Your instructions: Go through the entries below and pick out every line with "regulator".

-- Records provided follows --

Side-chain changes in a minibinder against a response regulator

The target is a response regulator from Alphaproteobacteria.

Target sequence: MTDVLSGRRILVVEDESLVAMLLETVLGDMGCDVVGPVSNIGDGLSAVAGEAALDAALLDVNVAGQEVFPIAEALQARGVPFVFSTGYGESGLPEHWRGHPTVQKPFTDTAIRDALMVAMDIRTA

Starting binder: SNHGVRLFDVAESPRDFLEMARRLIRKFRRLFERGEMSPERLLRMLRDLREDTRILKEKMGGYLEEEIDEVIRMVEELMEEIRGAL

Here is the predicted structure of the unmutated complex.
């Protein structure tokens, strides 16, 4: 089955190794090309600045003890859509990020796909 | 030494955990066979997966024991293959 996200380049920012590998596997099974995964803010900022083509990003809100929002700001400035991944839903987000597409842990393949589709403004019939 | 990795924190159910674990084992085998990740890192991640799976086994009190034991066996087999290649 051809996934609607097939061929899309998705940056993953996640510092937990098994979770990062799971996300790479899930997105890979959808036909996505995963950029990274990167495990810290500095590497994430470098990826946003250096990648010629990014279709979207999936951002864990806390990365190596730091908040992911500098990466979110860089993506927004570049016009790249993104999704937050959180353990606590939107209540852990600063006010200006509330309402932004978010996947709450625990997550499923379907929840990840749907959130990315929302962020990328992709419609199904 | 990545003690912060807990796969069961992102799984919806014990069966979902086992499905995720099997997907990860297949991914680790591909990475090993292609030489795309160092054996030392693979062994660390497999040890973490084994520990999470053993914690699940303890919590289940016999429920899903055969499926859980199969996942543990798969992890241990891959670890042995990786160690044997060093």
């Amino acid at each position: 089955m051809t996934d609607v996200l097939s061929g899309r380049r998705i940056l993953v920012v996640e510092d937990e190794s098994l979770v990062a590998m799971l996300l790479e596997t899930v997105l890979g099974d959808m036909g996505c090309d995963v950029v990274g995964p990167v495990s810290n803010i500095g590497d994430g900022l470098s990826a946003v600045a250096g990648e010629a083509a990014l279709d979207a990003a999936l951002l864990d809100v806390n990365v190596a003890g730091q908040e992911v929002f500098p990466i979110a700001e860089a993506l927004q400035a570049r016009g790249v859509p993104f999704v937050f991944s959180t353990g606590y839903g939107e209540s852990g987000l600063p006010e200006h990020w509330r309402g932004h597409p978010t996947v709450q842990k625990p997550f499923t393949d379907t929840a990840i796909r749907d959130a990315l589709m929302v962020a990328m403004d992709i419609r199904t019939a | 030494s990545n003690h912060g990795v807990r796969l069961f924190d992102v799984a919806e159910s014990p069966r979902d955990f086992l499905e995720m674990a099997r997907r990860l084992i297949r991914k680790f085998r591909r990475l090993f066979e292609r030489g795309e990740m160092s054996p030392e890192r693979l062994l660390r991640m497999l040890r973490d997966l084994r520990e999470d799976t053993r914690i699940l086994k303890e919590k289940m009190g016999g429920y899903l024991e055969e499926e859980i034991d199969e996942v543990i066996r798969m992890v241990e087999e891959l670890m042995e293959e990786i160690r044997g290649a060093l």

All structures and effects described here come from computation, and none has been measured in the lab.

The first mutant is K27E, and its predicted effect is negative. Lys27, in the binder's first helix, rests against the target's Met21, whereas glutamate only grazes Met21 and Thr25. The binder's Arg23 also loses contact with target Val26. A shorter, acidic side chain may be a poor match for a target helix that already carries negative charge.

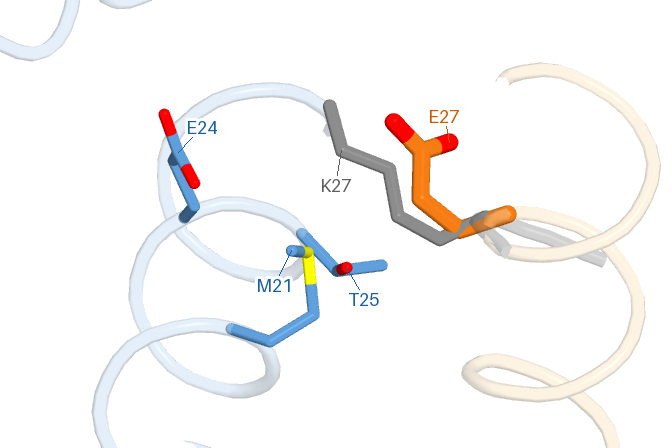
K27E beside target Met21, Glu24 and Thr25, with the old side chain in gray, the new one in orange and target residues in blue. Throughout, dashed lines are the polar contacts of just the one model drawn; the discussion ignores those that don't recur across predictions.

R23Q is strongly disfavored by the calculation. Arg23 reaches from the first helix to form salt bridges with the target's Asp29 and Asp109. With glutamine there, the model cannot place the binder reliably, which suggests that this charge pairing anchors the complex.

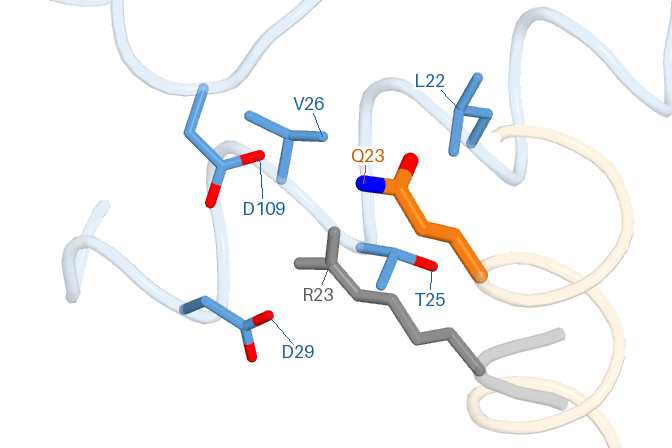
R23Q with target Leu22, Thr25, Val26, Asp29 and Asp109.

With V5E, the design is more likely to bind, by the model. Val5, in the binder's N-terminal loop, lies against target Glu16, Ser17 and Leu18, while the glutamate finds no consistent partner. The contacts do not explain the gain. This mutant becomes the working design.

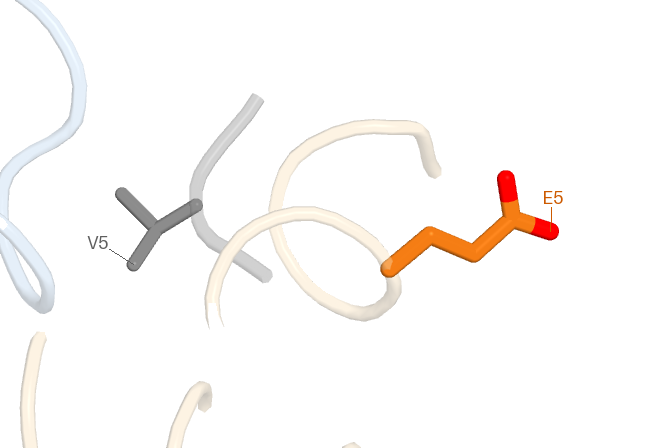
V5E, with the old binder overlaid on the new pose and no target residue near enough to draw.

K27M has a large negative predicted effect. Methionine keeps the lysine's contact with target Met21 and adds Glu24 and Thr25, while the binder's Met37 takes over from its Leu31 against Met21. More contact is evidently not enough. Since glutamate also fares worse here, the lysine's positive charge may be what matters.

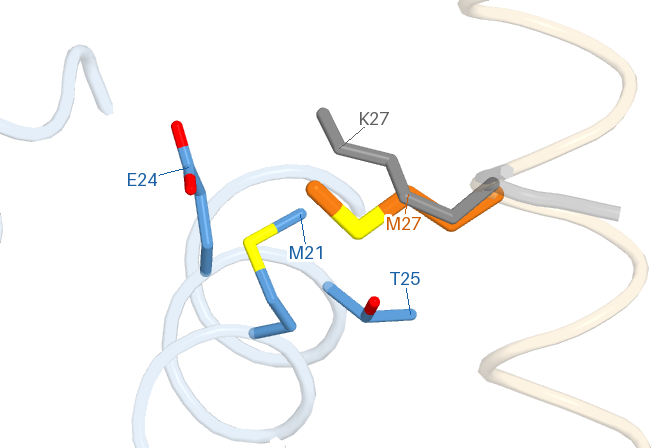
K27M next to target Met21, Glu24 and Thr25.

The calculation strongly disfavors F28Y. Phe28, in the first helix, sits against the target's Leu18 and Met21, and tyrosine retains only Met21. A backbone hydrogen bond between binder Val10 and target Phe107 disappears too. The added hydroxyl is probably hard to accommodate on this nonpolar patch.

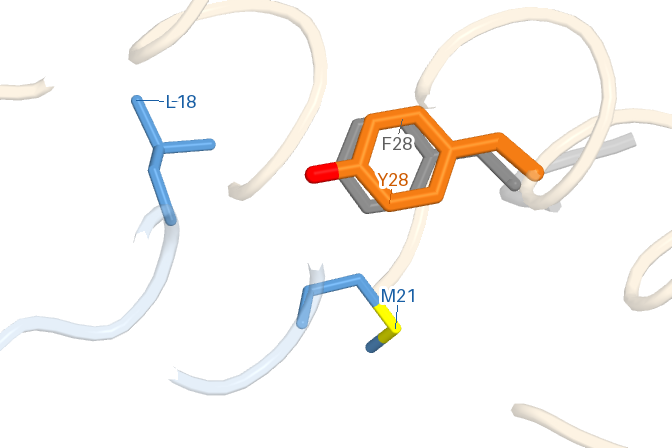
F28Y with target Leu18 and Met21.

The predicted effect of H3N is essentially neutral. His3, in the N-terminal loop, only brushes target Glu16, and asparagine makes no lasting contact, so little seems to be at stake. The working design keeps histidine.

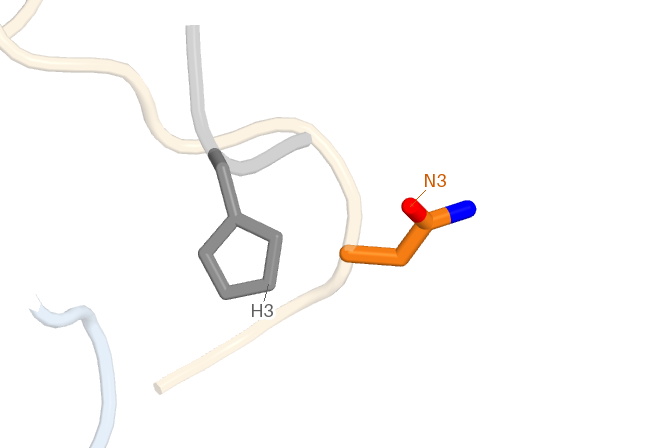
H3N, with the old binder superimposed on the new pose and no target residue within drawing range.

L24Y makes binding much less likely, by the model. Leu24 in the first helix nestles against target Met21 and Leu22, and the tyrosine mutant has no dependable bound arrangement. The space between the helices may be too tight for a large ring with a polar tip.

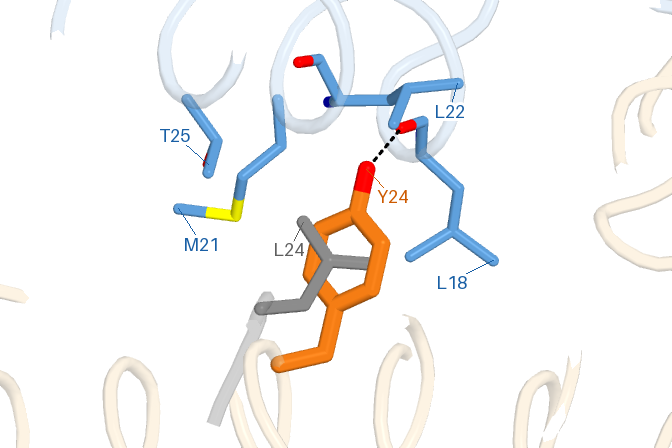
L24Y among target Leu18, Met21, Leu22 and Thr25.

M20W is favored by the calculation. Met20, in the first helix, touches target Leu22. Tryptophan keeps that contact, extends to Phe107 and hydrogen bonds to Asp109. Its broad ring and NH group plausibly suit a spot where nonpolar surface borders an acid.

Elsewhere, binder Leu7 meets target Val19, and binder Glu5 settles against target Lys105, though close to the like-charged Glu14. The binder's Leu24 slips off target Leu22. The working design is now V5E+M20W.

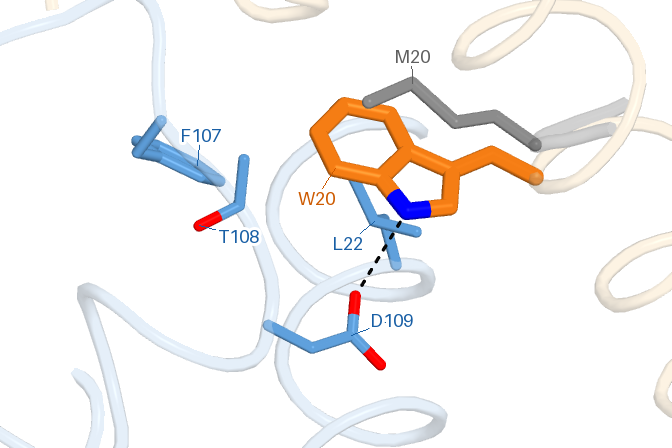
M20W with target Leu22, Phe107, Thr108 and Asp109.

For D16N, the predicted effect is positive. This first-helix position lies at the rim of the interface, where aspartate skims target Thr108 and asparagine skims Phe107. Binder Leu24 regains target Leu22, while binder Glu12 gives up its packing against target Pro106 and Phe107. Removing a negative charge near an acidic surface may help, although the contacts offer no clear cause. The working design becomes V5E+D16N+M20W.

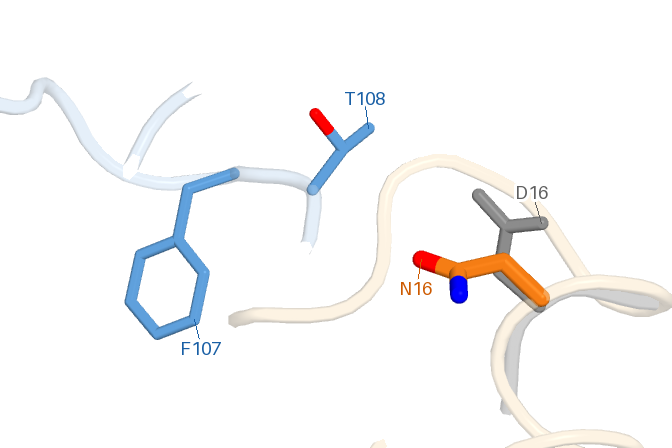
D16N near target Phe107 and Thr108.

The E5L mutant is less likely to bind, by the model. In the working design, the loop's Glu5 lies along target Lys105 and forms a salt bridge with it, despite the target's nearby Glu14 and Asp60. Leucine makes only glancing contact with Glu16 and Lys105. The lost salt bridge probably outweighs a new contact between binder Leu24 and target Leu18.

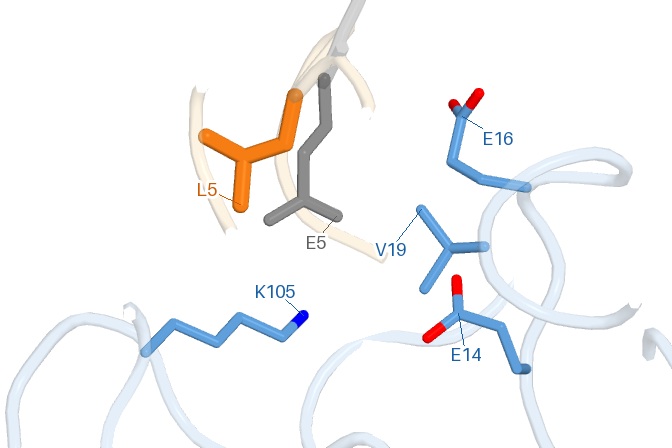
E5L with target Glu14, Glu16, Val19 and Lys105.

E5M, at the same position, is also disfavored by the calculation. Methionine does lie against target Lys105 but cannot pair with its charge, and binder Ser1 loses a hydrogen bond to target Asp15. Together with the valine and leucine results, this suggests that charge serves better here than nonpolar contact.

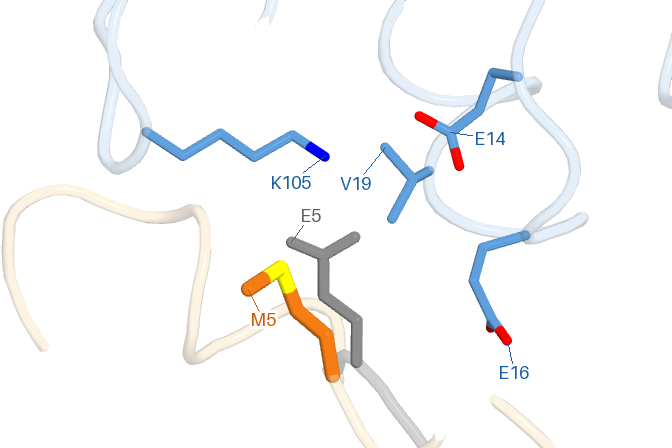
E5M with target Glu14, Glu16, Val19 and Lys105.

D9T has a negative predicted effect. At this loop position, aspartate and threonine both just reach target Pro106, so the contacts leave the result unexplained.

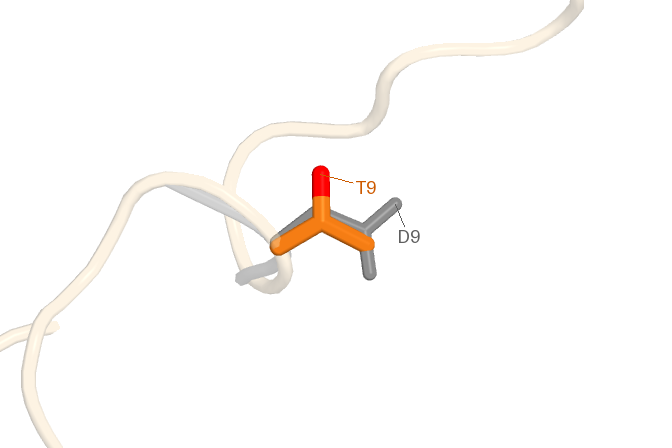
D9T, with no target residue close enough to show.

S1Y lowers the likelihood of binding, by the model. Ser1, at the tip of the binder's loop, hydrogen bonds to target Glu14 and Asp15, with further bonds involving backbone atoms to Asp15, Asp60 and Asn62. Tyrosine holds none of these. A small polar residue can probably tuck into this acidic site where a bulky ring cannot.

-- Records provided concluded --

Task solution:
Side-chain changes in a minibinder against a response regulator
The target is a response regulator from Alphaproteobacteria.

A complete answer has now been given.